§ **ACTION ITEM**: Report every line of the data that includes "single".

Dataset items
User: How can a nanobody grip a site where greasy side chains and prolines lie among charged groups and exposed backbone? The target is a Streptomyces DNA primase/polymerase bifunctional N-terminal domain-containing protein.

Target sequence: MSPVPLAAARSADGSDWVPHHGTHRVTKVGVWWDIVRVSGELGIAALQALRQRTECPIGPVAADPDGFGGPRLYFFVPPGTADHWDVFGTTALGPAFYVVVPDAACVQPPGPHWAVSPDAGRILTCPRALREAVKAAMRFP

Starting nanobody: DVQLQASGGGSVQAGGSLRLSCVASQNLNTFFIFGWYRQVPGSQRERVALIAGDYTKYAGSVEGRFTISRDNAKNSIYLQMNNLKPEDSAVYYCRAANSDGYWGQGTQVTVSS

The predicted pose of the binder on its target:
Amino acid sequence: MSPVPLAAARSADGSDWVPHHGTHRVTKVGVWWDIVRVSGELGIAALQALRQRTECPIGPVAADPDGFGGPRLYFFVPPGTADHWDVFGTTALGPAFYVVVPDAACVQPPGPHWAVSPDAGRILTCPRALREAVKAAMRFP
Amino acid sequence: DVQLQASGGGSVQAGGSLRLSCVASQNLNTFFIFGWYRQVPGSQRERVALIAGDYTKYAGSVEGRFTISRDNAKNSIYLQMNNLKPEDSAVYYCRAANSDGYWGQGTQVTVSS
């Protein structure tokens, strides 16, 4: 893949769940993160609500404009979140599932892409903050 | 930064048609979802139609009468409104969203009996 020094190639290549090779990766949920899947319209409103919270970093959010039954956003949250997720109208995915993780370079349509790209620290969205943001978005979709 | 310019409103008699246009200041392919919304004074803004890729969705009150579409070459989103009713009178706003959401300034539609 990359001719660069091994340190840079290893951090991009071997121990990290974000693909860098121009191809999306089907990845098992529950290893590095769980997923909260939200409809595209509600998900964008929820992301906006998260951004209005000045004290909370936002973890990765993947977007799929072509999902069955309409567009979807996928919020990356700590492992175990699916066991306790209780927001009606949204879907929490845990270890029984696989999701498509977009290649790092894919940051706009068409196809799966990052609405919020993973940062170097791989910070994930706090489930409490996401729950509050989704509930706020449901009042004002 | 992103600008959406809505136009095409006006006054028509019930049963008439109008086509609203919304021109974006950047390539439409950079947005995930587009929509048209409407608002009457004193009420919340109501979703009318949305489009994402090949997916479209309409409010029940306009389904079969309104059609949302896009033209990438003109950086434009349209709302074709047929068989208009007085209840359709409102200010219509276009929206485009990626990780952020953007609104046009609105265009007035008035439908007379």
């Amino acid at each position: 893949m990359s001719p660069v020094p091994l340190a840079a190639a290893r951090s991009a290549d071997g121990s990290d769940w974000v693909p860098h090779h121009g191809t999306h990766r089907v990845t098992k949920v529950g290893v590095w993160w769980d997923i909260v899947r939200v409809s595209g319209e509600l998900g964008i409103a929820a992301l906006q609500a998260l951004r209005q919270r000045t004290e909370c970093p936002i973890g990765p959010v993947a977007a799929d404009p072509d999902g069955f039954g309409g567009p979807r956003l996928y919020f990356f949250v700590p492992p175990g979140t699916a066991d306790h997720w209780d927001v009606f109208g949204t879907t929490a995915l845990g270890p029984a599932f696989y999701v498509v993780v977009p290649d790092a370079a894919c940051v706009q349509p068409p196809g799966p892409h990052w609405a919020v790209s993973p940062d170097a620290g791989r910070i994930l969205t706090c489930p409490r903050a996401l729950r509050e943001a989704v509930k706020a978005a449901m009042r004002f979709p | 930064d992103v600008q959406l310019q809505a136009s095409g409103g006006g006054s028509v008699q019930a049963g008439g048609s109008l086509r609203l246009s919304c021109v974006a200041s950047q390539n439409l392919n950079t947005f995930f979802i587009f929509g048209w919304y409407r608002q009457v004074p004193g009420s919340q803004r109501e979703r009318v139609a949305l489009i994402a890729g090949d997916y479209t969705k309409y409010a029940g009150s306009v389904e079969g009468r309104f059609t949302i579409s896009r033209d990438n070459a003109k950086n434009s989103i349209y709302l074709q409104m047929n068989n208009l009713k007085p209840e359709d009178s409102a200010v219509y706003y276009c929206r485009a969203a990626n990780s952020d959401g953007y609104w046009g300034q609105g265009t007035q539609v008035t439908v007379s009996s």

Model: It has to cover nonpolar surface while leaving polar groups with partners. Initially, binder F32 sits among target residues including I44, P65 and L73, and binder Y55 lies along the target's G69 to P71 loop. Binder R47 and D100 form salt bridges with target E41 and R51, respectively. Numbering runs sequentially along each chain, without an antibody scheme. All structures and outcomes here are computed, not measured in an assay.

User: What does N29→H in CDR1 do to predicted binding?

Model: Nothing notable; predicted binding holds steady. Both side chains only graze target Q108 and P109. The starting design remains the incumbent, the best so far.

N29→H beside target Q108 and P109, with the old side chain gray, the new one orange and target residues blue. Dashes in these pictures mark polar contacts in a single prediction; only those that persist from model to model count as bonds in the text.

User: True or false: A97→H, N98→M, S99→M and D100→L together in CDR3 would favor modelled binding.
...
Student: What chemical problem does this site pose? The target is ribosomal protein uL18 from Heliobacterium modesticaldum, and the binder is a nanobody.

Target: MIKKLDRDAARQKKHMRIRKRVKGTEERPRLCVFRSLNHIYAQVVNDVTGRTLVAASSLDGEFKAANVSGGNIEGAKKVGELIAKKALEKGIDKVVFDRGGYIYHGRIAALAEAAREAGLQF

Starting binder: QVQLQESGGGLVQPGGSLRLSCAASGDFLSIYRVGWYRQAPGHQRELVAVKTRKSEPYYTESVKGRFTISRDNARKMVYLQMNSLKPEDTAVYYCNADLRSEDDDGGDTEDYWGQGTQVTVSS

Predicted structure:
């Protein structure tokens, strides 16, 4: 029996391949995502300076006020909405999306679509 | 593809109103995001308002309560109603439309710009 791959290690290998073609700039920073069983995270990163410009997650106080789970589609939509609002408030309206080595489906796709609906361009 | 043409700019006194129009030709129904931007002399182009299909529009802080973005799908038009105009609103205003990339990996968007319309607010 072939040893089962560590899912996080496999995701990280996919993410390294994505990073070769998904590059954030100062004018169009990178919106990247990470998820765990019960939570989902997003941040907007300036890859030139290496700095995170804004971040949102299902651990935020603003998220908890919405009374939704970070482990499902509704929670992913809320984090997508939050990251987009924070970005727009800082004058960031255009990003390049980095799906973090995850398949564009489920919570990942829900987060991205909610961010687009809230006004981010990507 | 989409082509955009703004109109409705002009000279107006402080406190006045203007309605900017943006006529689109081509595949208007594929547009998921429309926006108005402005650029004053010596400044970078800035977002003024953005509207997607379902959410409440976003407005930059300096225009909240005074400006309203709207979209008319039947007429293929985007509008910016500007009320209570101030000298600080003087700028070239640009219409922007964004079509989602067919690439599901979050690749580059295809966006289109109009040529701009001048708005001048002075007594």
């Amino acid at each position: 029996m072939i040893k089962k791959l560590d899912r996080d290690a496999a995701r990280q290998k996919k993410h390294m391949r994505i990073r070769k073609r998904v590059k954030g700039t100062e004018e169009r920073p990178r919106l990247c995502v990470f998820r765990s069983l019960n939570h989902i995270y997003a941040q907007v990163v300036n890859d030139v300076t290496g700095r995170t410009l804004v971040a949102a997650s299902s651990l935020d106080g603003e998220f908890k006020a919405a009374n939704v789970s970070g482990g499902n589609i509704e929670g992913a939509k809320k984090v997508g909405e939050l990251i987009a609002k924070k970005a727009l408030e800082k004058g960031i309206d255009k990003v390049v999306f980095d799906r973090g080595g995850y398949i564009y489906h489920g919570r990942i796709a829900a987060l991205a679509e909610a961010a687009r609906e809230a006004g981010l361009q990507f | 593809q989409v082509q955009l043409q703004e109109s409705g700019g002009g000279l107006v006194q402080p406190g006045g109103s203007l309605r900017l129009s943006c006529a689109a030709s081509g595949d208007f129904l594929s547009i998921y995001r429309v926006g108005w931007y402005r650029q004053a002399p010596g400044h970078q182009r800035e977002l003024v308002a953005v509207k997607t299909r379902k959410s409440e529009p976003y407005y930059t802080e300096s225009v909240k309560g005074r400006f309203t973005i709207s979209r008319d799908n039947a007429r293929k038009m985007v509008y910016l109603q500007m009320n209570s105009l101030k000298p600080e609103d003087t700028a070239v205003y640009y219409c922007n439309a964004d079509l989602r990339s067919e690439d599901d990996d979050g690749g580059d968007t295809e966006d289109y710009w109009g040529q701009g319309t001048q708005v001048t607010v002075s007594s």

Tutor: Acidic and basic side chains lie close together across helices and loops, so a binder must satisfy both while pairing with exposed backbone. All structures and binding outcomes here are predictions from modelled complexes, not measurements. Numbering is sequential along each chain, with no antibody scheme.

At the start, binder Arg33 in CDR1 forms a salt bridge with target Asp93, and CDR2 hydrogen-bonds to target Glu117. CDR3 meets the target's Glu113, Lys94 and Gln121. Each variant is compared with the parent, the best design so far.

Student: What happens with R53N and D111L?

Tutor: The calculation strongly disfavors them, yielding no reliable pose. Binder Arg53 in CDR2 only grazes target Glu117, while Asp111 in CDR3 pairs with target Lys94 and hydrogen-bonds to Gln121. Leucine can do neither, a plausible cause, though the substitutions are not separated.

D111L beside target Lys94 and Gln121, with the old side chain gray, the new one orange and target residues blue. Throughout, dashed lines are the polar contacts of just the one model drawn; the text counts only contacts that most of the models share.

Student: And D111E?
==
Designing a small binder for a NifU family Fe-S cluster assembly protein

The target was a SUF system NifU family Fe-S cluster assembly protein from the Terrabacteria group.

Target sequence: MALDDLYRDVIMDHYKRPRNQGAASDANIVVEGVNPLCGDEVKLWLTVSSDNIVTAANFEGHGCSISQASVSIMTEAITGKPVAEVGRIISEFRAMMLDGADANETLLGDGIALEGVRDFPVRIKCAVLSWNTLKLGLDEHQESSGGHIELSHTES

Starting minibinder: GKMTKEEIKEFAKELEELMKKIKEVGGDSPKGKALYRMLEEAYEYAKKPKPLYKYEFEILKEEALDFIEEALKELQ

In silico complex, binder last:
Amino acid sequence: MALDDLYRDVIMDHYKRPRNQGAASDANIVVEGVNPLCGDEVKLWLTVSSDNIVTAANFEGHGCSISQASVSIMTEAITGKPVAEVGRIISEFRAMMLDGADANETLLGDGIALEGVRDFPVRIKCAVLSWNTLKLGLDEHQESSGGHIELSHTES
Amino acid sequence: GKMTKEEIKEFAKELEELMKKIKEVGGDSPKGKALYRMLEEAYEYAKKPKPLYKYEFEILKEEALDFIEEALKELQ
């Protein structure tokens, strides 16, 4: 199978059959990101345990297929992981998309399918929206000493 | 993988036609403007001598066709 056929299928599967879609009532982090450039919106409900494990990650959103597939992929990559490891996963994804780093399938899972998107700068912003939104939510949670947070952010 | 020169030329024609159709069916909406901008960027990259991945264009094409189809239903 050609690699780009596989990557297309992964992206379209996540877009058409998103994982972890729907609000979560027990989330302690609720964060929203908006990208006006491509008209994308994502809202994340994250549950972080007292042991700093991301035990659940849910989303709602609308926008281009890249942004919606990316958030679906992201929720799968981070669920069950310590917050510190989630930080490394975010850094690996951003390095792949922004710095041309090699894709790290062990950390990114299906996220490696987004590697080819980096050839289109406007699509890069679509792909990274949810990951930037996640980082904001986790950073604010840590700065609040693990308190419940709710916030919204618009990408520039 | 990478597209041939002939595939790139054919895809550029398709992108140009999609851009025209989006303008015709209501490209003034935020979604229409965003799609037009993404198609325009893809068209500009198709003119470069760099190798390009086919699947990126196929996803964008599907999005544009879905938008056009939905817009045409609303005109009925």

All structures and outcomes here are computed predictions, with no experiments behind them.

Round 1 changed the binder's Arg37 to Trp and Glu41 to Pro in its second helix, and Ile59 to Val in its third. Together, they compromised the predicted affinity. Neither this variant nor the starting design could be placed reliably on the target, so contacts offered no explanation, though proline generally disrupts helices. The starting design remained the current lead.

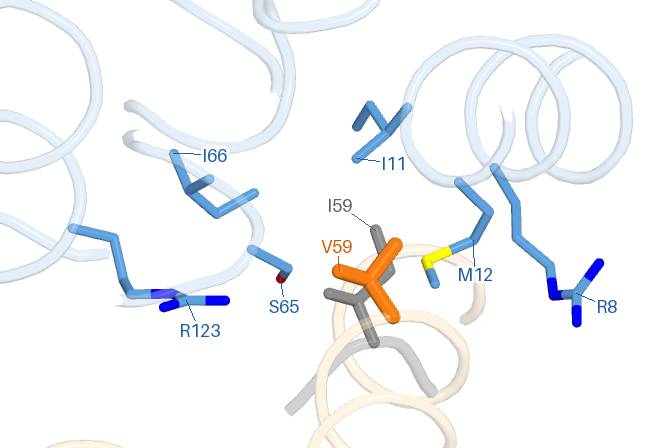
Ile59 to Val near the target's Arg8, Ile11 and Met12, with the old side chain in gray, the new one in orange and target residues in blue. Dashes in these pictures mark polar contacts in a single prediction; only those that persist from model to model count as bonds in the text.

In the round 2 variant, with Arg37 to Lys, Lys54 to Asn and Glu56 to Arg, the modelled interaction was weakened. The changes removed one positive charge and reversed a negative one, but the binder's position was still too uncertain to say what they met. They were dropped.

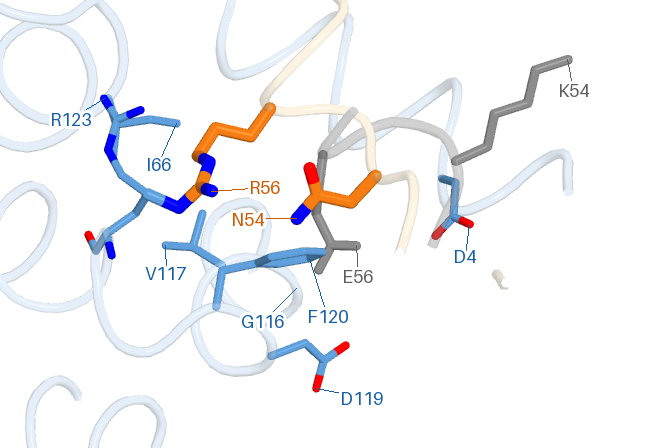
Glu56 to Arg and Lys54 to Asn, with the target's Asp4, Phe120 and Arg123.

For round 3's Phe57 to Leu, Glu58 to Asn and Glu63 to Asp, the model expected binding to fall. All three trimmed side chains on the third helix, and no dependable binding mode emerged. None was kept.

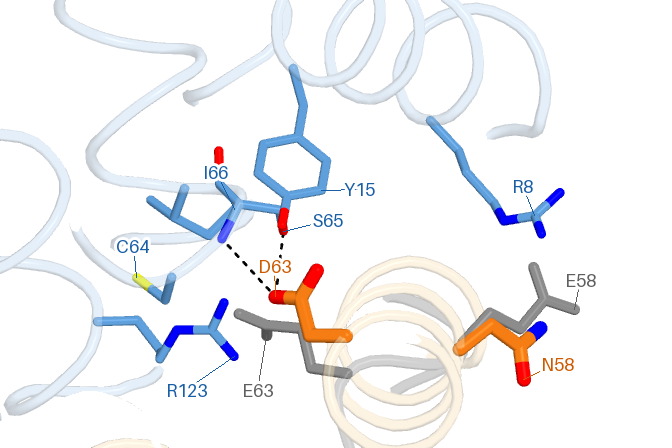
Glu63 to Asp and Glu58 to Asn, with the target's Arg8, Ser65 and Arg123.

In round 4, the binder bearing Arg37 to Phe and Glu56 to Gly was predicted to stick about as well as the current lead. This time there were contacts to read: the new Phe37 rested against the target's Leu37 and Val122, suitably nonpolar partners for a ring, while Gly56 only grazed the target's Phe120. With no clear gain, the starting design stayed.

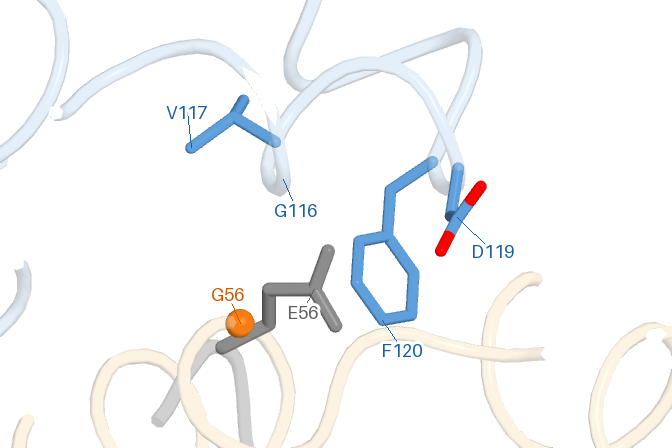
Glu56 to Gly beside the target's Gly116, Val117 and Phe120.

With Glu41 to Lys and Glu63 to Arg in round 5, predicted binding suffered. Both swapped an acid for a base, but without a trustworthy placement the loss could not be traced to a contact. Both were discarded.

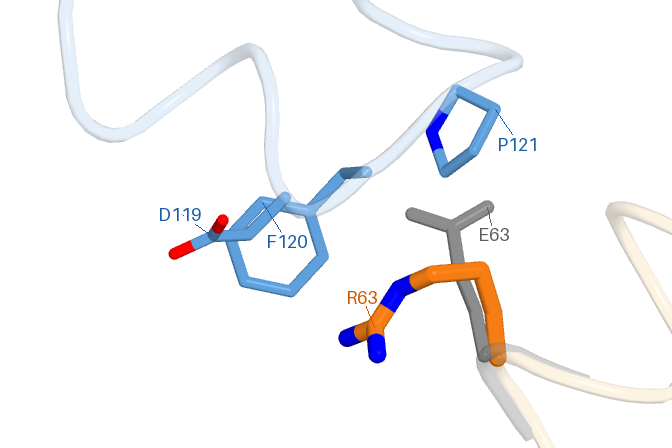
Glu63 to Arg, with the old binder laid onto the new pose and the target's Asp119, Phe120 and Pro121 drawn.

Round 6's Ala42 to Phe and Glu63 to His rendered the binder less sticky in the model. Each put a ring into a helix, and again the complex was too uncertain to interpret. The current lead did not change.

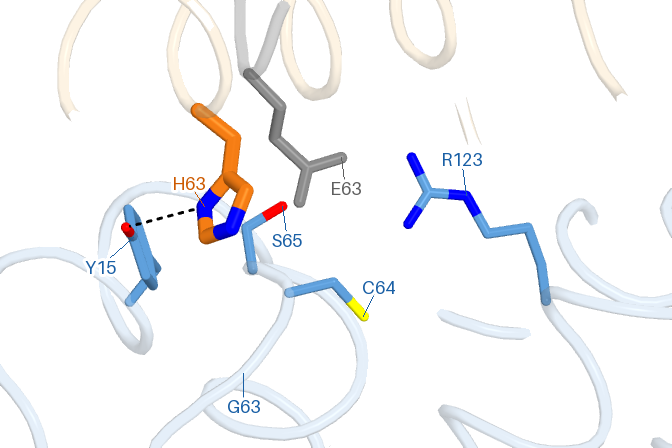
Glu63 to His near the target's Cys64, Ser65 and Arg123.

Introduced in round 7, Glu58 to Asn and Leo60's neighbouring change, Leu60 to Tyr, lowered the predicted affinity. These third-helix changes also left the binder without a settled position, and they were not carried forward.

§ **RESULT**:
N29→H beside target Q108 and P109, with the old side chain gray, the new one orange and target residues blue. Dashes in these pictures mark polar contacts in a single prediction; only those that persist from model to model count as bonds in the text.
Ile59 to Val near the target's Arg8, Ile11 and Met12, with the old side chain in gray, the new one in orange and target residues in blue. Dashes in these pictures mark polar contacts in a single prediction; only those that persist from model to model count as bonds in the text.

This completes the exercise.